EXERCISE BRIEF: Whenever a line in the entries includes the word "chain", copy that line out.

[Stored dataset items]
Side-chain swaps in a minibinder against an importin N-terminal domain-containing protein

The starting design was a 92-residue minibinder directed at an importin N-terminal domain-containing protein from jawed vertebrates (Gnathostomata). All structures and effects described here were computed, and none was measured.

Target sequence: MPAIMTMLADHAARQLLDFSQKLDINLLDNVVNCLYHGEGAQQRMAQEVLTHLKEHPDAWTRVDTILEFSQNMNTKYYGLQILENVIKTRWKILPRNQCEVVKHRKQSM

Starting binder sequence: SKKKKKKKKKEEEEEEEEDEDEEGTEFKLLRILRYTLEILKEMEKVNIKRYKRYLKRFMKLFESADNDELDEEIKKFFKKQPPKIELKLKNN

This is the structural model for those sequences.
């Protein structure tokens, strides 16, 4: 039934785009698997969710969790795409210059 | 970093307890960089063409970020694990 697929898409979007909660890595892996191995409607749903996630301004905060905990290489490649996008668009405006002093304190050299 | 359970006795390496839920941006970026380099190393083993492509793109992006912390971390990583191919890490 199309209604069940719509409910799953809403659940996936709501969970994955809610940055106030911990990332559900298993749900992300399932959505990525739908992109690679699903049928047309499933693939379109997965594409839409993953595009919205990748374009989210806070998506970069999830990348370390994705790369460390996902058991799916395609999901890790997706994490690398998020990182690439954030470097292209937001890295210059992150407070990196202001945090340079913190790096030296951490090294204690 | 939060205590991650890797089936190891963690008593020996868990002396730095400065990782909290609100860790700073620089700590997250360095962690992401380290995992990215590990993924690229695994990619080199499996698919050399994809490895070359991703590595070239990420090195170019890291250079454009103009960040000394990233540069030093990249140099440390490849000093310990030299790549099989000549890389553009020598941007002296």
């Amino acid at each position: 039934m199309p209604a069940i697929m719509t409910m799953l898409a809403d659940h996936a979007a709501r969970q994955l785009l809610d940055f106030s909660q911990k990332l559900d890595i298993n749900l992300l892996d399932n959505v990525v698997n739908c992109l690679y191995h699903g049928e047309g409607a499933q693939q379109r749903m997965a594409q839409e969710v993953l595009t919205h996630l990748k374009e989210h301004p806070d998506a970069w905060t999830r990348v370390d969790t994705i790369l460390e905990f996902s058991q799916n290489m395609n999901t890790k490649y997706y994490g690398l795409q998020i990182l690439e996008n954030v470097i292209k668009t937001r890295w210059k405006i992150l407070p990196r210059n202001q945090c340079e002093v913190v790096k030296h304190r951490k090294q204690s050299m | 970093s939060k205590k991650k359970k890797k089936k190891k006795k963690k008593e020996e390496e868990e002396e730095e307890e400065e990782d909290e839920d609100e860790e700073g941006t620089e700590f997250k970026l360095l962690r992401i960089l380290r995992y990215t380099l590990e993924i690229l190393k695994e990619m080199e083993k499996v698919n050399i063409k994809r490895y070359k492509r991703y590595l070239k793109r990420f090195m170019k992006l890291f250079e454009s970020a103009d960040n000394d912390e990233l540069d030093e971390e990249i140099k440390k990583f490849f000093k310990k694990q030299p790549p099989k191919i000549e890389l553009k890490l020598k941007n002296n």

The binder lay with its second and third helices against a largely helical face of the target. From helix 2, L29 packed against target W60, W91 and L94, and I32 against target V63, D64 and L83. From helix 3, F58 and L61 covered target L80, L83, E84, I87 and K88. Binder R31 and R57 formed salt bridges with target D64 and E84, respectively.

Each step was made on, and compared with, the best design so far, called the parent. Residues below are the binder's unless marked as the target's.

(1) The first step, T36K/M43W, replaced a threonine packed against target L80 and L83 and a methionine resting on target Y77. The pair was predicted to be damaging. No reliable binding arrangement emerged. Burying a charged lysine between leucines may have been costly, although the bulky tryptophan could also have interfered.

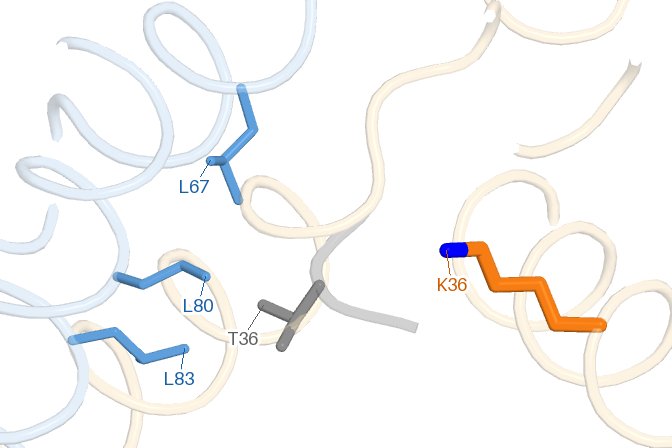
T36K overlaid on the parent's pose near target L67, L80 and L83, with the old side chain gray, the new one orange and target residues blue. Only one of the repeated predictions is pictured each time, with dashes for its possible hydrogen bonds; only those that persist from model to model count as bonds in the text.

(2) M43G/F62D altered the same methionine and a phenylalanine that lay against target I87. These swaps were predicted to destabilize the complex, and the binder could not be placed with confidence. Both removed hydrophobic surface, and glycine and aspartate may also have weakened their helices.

ANSWER BOX:
Side-chain swaps in a minibinder against an importin N-terminal domain-containing protein
T36K overlaid on the parent's pose near target L67, L80 and L83, with the old side chain gray, the new one orange and target residues blue. Only one of the repeated predictions is pictured each time, with dashes for its possible hydrogen bonds; only those that persist from model to model count as bonds in the text.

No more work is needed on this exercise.